**PROBLEM REQUIREMENTS:** Copy exactly, beginning with the line holding "G46A with target" and ending with the final line of the data beneath this task; copy nothing else, and leave out every picture.

**Items from a data source:**
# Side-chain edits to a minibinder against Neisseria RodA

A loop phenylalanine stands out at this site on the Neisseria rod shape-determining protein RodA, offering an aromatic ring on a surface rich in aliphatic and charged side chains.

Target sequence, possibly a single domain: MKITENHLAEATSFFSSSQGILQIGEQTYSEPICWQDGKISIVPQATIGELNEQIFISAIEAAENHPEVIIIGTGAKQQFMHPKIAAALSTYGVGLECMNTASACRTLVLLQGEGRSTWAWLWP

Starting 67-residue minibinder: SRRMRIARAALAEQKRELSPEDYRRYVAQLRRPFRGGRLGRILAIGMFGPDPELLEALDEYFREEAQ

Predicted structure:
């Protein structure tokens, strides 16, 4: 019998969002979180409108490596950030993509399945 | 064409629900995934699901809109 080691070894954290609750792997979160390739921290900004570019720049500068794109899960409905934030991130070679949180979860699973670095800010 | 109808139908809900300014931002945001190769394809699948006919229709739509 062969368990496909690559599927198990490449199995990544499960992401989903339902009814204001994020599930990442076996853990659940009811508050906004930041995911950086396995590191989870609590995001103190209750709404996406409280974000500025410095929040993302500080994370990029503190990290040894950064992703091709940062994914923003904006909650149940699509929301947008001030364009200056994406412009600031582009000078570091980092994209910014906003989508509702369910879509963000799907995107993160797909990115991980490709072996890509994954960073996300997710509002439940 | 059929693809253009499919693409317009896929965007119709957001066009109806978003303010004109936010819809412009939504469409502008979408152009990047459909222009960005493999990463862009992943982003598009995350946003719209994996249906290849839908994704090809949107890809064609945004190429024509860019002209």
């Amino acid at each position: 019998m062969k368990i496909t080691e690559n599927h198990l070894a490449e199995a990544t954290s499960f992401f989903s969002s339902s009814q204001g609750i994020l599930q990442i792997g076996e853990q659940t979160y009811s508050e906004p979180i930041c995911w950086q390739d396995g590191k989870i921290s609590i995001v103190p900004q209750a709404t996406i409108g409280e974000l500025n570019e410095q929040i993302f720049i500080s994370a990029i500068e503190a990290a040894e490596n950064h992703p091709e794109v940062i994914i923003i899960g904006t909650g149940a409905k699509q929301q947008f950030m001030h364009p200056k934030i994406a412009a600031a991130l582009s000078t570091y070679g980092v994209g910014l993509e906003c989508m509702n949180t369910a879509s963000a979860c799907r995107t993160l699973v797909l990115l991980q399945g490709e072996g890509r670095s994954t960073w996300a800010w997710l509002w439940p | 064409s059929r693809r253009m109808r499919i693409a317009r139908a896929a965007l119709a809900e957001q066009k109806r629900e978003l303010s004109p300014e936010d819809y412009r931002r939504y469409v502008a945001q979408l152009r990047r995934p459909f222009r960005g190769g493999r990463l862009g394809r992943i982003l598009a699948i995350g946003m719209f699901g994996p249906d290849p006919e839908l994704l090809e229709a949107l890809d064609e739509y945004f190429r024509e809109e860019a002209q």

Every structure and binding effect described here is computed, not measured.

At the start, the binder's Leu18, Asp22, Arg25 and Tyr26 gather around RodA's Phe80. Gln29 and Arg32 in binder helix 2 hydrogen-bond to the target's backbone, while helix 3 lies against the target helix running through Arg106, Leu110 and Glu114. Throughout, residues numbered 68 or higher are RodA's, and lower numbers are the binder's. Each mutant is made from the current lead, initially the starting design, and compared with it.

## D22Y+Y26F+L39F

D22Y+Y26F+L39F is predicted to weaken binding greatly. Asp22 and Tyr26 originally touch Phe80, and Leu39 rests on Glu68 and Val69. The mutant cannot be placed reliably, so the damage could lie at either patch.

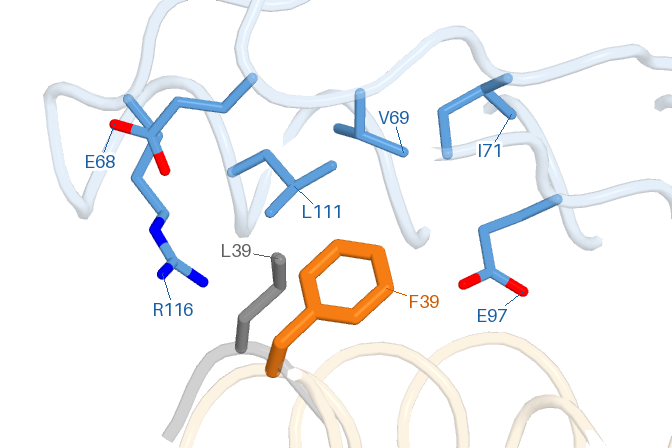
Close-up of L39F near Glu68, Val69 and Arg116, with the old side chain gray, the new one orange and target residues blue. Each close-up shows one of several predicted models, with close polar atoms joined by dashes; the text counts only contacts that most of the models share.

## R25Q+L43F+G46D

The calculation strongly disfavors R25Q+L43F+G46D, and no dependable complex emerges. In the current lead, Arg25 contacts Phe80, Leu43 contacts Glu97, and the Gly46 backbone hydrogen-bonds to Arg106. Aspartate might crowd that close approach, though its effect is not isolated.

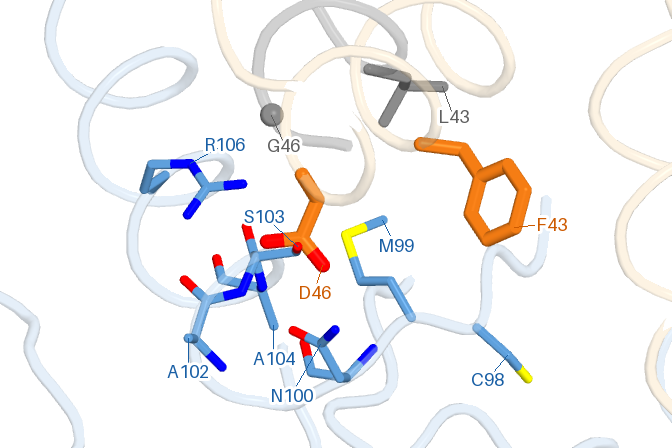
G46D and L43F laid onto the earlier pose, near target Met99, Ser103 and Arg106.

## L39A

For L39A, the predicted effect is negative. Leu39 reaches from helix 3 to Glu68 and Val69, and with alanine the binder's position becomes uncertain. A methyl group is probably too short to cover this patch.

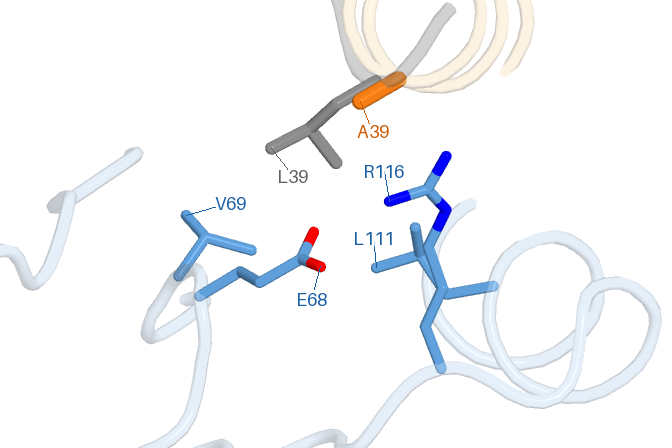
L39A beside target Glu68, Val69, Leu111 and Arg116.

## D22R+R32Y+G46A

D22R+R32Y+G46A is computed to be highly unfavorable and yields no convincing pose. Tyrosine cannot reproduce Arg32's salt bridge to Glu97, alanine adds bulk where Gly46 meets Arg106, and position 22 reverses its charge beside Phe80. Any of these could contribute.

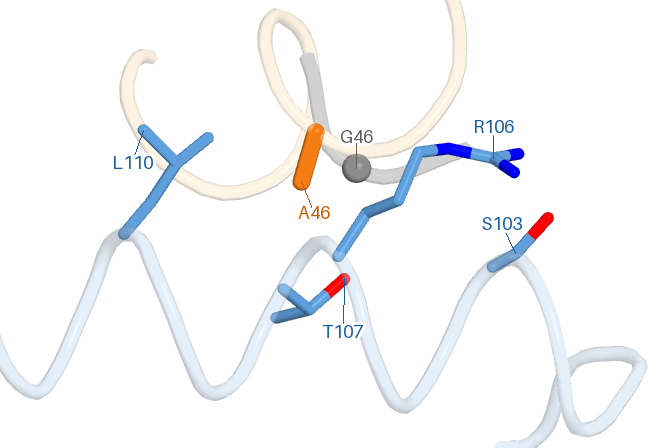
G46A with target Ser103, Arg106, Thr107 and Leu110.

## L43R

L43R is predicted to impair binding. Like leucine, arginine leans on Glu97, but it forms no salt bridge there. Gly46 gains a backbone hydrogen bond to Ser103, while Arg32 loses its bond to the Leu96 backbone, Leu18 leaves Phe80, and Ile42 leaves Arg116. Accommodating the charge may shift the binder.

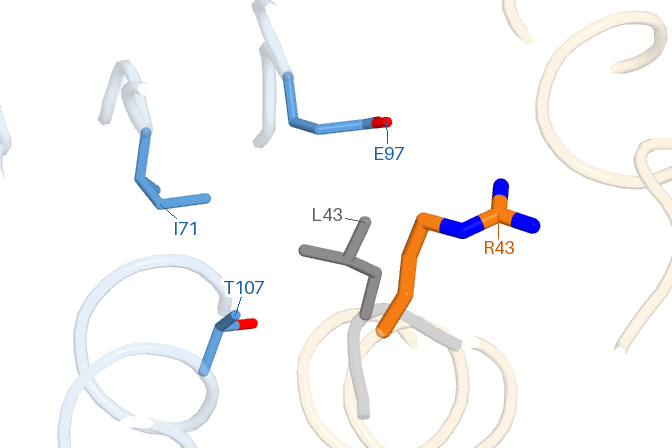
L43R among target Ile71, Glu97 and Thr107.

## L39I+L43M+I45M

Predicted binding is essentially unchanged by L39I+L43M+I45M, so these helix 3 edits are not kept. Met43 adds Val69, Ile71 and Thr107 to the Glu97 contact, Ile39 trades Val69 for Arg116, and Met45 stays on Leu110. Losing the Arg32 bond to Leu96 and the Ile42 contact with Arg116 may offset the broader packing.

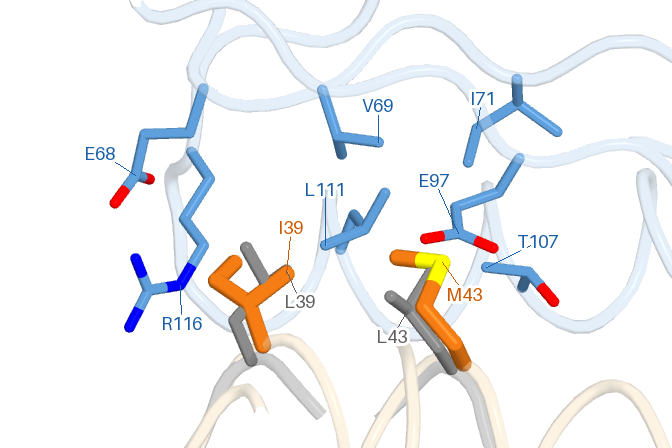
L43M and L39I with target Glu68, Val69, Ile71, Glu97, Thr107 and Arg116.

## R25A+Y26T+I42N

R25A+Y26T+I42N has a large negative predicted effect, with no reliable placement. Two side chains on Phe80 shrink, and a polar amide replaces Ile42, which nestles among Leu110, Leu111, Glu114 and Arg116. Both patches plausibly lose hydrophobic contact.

**RESULT OF THE TASK:**
G46A with target Ser103, Arg106, Thr107 and Leu110.

## L43R

L43R is predicted to impair binding. Like leucine, arginine leans on Glu97, but it forms no salt bridge there. Gly46 gains a backbone hydrogen bond to Ser103, while Arg32 loses its bond to the Leu96 backbone, Leu18 leaves Phe80, and Ile42 leaves Arg116. Accommodating the charge may shift the binder.

L43R among target Ile71, Glu97 and Thr107.

## L39I+L43M+I45M

Predicted binding is essentially unchanged by L39I+L43M+I45M, so these helix 3 edits are not kept. Met43 adds Val69, Ile71 and Thr107 to the Glu97 contact, Ile39 trades Val69 for Arg116, and Met45 stays on Leu110. Losing the Arg32 bond to Leu96 and the Ile42 contact with Arg116 may offset the broader packing.

L43M and L39I with target Glu68, Val69, Ile71, Glu97, Thr107 and Arg116.

## R25A+Y26T+I42N

R25A+Y26T+I42N has a large negative predicted effect, with no reliable placement. Two side chains on Phe80 shrink, and a polar amide replaces Ile42, which nestles among Leu110, Leu111, Glu114 and Arg116. Both patches plausibly lose hydrophobic contact.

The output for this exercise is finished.